Nicole Witherbee, an analyst for the Maine Center for Economic Policy, says tourism industry employers must grapple with two demographic trends: Maine has the oldest average population in the nation and the state economy is expanding faster than its population.
“We have more jobs than people,” Witherbee says. “In Maine, we’re never going to fill [them] without immigrants.”
Kiefer agrees. Despite his wintertime recruiting trips, he usually can’t find enough U.S. workers to fill his needs at the Bar Harbor Inn. For one thing, he can’t keep up with the salaries and prestige offered by bigger resorts. “You can’t believe the competition with resorts,” he says of vying for employees with multiple Ritz-Carlton resorts. “Up until recently, people would volunteer to work there.”
So, like an increasing number of employers, Bar Harbor Inn human resource managers look outside the U.S. to fill kitchen, wait staff, and housekeeping positions. Many large and midsize Bar Harbor employers like the Acadia Corporation and Geddy’s Pub also are turning to the J-1 foreign student visa and H2B temporary foreign worker visa programs to fill their worker needs.
Jorge Acero, foreign labor specialist at the Maine Department of Labor, says there have been over 2,000 H2B worker applications filed by Maine employers since the beginning of the year, most of those in the tourist trade. Bar Harbor employers are forced to look outside the U.S. because it’s hard to entice Mainers from other parts of the state to relocate due to the high cost of housing, and many college students are foregoing menial labor jobs in favor of more specialized summer jobs. “They want to get internships to move their careers ahead,” Acero says.
Yet hiring foreign workers on visas is no quick fix, either.
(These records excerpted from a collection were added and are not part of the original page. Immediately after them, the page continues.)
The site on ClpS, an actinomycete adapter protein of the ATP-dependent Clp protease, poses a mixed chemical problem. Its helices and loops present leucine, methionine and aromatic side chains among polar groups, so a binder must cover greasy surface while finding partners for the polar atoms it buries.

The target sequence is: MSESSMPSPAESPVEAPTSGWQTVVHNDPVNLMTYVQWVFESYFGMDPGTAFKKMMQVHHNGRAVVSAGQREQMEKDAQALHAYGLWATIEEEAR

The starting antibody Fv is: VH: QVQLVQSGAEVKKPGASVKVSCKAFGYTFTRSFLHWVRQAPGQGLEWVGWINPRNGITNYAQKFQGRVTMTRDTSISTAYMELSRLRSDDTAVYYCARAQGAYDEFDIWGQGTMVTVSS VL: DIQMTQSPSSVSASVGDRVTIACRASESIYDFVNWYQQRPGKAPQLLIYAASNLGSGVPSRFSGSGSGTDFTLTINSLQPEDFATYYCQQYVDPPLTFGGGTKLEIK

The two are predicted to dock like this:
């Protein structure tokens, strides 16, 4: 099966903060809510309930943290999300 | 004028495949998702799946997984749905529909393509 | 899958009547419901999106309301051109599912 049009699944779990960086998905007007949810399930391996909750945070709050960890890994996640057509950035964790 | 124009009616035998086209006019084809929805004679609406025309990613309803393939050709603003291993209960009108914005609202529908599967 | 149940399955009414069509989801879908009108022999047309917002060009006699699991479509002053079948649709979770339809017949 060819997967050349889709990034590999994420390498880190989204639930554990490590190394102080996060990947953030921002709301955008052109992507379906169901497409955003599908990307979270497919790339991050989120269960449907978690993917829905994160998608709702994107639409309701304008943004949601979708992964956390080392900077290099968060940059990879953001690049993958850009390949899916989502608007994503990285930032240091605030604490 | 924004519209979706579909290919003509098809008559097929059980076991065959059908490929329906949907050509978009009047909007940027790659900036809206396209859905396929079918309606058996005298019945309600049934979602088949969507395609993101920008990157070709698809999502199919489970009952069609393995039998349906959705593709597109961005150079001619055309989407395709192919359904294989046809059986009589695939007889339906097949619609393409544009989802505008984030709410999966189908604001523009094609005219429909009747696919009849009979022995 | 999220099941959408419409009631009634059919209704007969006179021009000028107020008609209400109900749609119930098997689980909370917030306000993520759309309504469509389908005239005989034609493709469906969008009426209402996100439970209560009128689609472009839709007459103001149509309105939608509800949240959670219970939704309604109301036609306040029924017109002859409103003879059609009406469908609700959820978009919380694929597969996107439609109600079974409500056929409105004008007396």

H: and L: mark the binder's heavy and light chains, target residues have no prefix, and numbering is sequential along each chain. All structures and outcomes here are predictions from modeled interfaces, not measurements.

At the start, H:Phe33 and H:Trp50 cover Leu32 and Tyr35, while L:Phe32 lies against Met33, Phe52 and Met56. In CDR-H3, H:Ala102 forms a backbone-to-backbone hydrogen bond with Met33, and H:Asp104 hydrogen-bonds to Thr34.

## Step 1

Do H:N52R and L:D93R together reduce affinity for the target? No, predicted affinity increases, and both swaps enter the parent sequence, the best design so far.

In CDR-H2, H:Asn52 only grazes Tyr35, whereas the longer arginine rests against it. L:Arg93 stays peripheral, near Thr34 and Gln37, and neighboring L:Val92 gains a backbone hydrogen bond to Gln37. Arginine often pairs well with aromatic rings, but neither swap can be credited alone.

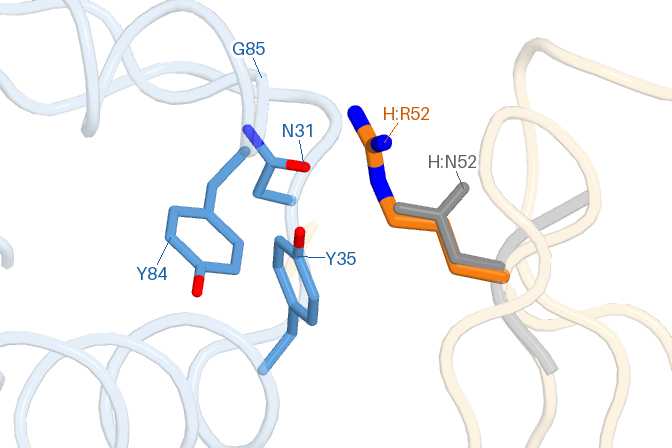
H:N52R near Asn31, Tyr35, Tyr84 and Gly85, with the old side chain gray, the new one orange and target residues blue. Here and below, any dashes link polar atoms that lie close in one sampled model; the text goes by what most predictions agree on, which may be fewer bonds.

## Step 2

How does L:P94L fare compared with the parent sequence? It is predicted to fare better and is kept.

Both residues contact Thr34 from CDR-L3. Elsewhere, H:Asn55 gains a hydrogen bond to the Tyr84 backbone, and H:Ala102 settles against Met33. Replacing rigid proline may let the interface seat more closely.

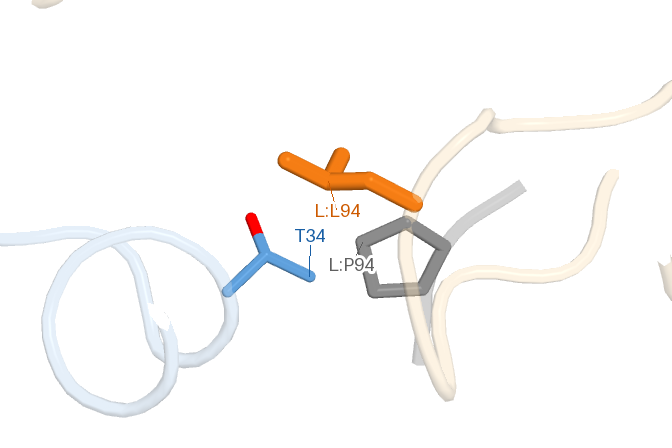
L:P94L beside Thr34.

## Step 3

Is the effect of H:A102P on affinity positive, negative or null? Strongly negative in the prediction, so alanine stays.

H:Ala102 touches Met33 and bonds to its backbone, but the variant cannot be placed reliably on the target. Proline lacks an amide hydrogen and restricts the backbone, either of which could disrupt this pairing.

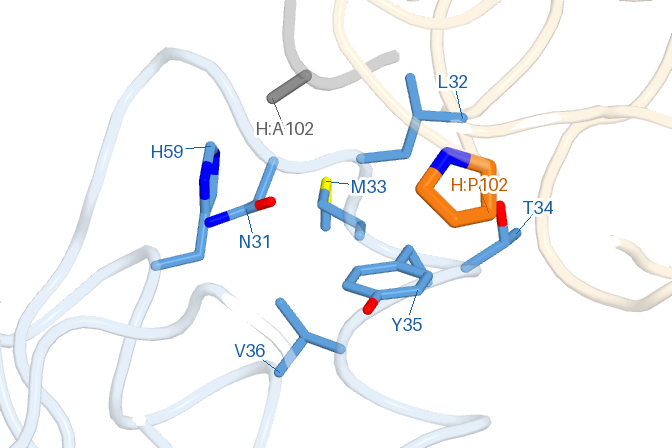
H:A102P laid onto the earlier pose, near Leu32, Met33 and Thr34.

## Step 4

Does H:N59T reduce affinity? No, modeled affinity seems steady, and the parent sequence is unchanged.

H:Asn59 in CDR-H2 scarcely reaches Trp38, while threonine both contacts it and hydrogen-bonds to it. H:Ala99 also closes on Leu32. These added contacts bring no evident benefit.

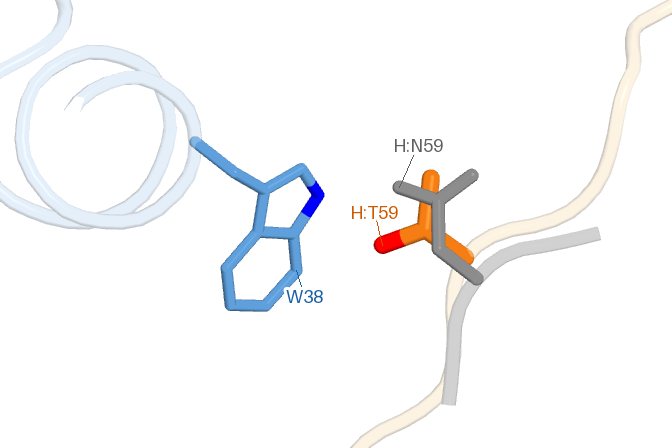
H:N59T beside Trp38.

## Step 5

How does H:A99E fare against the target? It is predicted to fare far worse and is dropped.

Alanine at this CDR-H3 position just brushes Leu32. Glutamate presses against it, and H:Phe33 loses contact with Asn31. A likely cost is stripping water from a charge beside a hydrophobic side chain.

Employers must prove they cannot find U.S. workers to fill positions and go through three separate federal departments before even being allowed to interview prospective employees at American consulates on foreign soil. And the workers usually must be paid the prevailing wage. It can cost some $2,000 per employee just to fill open positions with foreign workers.
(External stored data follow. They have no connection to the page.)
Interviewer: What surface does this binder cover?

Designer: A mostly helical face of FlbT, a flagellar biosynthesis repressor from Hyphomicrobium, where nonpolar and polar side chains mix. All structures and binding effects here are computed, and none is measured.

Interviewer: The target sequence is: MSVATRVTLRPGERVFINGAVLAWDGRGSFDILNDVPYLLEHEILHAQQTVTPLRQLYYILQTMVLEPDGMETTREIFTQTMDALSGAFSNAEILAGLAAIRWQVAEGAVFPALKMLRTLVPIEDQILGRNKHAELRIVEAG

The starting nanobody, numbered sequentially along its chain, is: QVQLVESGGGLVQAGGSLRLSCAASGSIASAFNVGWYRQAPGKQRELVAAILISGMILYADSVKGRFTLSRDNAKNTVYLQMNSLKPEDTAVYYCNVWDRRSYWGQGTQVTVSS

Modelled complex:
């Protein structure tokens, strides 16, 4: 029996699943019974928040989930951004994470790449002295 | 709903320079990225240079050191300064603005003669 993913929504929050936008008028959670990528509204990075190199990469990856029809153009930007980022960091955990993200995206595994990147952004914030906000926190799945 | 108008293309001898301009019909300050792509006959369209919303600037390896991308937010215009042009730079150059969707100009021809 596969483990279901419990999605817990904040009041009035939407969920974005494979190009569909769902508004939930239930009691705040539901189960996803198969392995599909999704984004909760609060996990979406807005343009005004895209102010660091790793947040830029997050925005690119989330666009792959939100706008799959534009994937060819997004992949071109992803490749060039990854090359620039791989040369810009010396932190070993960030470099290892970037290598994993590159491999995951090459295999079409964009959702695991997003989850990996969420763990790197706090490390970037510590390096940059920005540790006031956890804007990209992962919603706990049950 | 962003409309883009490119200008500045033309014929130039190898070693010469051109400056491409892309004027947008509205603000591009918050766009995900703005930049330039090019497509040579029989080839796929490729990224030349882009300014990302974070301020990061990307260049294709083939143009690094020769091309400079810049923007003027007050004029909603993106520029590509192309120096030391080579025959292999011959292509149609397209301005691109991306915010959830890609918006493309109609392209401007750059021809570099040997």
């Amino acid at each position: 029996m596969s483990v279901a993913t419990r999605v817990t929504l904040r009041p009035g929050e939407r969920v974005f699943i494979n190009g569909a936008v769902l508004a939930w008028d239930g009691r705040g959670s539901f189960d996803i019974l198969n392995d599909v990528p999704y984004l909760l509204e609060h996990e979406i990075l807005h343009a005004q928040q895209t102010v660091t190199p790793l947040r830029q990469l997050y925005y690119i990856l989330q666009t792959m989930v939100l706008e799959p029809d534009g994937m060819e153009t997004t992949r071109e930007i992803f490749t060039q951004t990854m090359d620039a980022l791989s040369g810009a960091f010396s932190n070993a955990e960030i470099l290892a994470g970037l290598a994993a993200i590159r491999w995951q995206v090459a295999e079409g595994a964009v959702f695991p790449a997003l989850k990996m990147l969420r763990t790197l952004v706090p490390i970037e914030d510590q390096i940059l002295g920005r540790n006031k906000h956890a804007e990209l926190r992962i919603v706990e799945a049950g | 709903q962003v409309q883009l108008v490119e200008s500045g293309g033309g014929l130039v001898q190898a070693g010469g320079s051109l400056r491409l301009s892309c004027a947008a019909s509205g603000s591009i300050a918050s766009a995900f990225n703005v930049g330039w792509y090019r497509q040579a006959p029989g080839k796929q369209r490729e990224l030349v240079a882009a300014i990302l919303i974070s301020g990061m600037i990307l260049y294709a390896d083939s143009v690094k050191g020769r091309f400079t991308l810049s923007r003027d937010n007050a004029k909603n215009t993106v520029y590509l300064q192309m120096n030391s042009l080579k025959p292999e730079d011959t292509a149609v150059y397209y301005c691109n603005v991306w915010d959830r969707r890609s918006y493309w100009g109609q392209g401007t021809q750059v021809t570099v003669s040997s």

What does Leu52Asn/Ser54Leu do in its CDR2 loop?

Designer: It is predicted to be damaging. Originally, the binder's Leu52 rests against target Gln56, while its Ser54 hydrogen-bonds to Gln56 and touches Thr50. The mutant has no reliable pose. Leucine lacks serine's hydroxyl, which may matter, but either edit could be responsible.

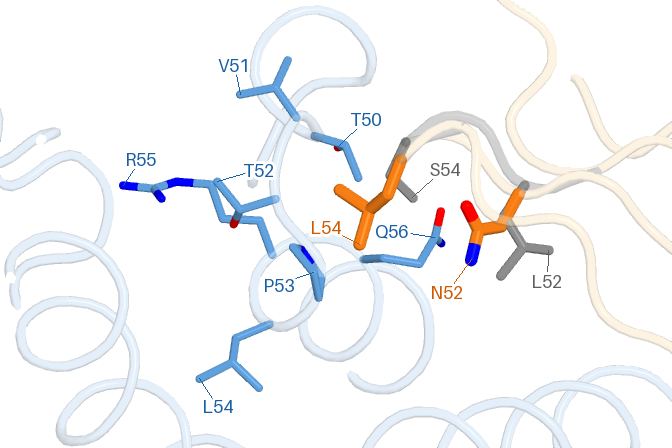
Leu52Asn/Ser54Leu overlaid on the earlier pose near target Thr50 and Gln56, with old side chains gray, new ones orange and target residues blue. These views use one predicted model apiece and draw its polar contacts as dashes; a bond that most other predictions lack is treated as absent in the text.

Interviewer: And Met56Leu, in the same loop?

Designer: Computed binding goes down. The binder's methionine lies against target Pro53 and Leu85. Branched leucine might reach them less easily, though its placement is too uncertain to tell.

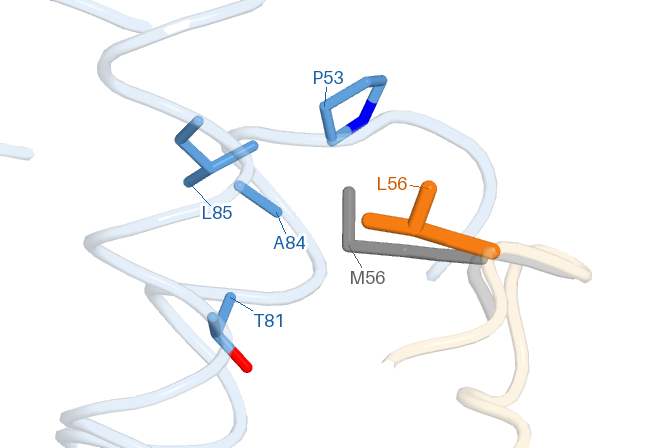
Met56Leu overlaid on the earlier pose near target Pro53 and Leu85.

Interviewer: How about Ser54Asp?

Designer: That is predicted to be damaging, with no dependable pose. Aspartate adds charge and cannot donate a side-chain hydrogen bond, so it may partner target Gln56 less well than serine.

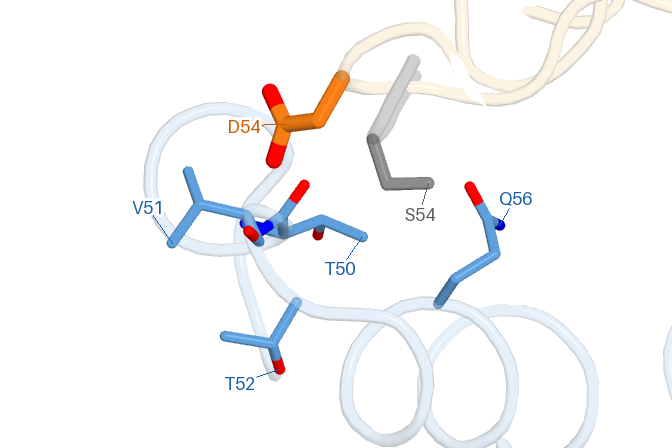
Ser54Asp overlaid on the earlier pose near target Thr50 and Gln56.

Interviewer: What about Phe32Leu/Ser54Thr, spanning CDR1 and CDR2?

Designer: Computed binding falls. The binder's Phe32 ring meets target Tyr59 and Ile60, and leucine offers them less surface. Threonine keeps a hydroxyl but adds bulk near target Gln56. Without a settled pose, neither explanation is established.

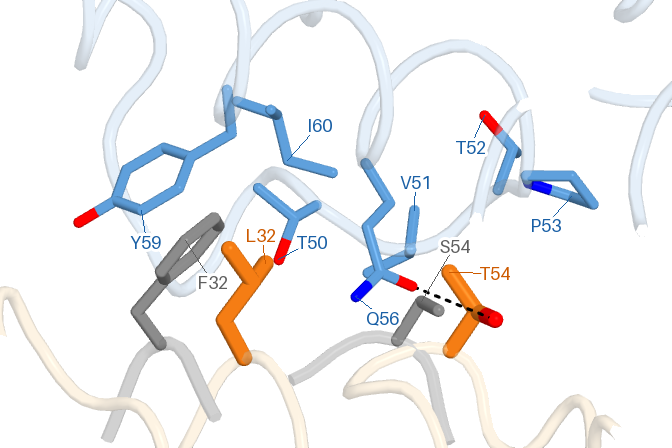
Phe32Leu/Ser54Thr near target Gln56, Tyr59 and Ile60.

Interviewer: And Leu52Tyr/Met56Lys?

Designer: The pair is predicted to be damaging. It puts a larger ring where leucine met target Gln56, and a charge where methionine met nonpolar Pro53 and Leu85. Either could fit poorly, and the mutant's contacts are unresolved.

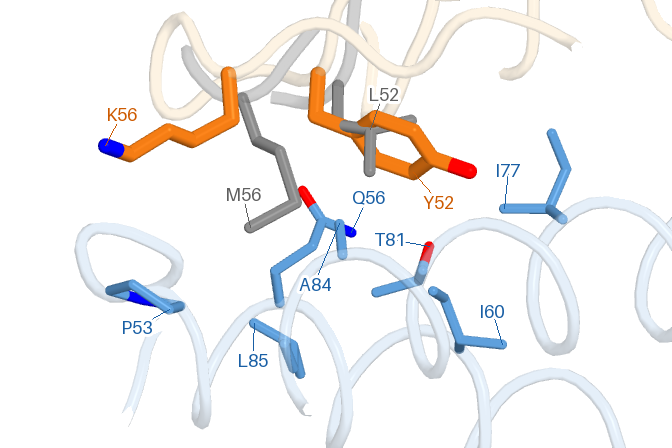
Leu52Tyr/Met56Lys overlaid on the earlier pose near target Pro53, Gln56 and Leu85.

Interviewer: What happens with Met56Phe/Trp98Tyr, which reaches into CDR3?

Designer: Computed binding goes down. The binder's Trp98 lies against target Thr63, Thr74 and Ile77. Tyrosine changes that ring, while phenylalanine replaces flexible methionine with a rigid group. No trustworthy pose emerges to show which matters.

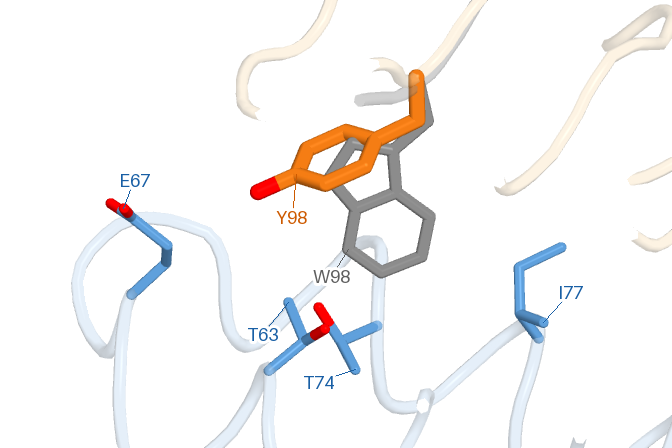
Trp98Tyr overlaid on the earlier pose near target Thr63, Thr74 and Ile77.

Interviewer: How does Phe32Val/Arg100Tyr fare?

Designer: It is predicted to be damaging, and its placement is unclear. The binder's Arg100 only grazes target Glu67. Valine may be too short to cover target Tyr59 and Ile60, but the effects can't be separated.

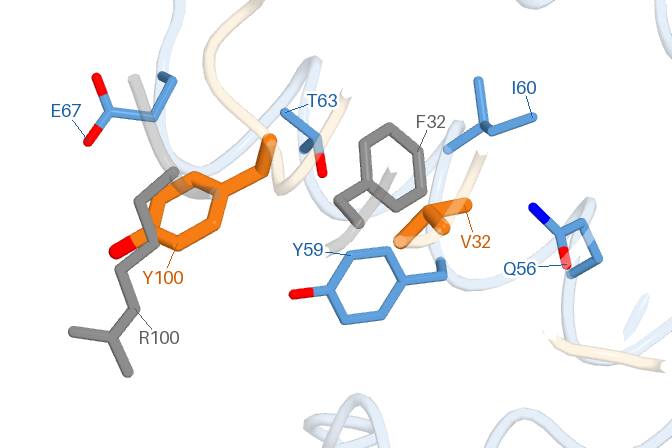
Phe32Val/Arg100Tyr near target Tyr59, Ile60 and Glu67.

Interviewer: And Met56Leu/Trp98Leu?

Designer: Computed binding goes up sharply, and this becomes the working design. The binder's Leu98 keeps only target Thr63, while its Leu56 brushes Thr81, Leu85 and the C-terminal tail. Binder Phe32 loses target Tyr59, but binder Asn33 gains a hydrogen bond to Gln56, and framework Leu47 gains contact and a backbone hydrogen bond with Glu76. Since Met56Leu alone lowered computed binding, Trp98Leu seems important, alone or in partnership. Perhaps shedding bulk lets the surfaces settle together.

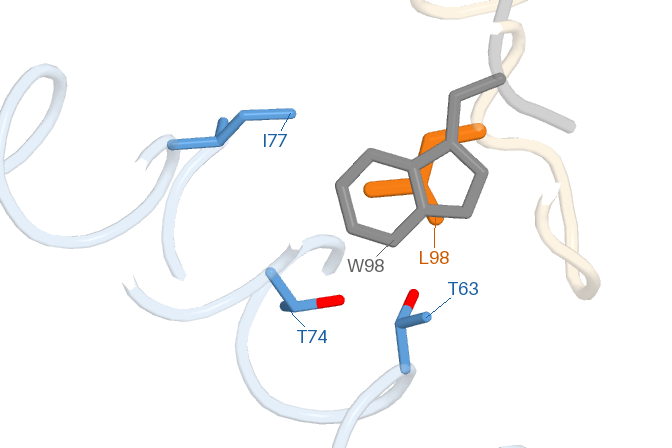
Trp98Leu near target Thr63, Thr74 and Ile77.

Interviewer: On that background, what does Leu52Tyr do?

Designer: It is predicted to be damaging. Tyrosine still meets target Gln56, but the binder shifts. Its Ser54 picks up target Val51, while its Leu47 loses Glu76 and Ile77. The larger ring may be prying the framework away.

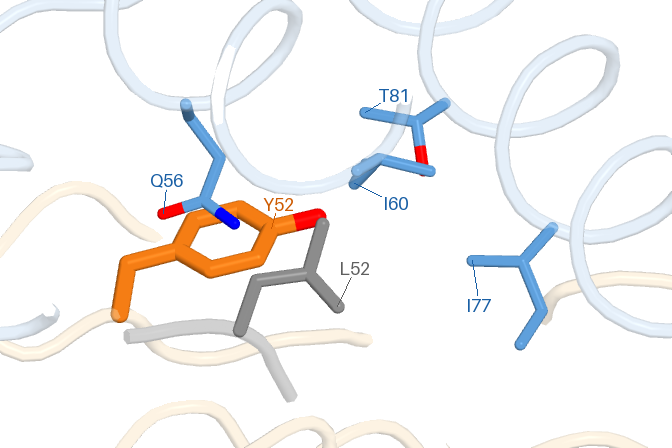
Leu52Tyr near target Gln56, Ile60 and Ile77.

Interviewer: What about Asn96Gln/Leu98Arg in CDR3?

But for their efforts, employers are rewarded with a highly motivated workforce that will jump at the chance to make American wages, says Acero. “They’re here to work and they’re very consistent,” he says.
South African Subashni Lynda Naidoo is a line cook at the Bar Harbor Inn. Naidoo likes working in the U.S. because she feels safer here than at home, where the crime rate is soaring. After spending parts of four years at a resort in Boca Raton, Florida, she decided to accept the job offer in Maine. She arrived in May, which she says was a bit of atmospheric shock to the system.
“When I first got here, it was, like, pretty cold,” Naidoo says.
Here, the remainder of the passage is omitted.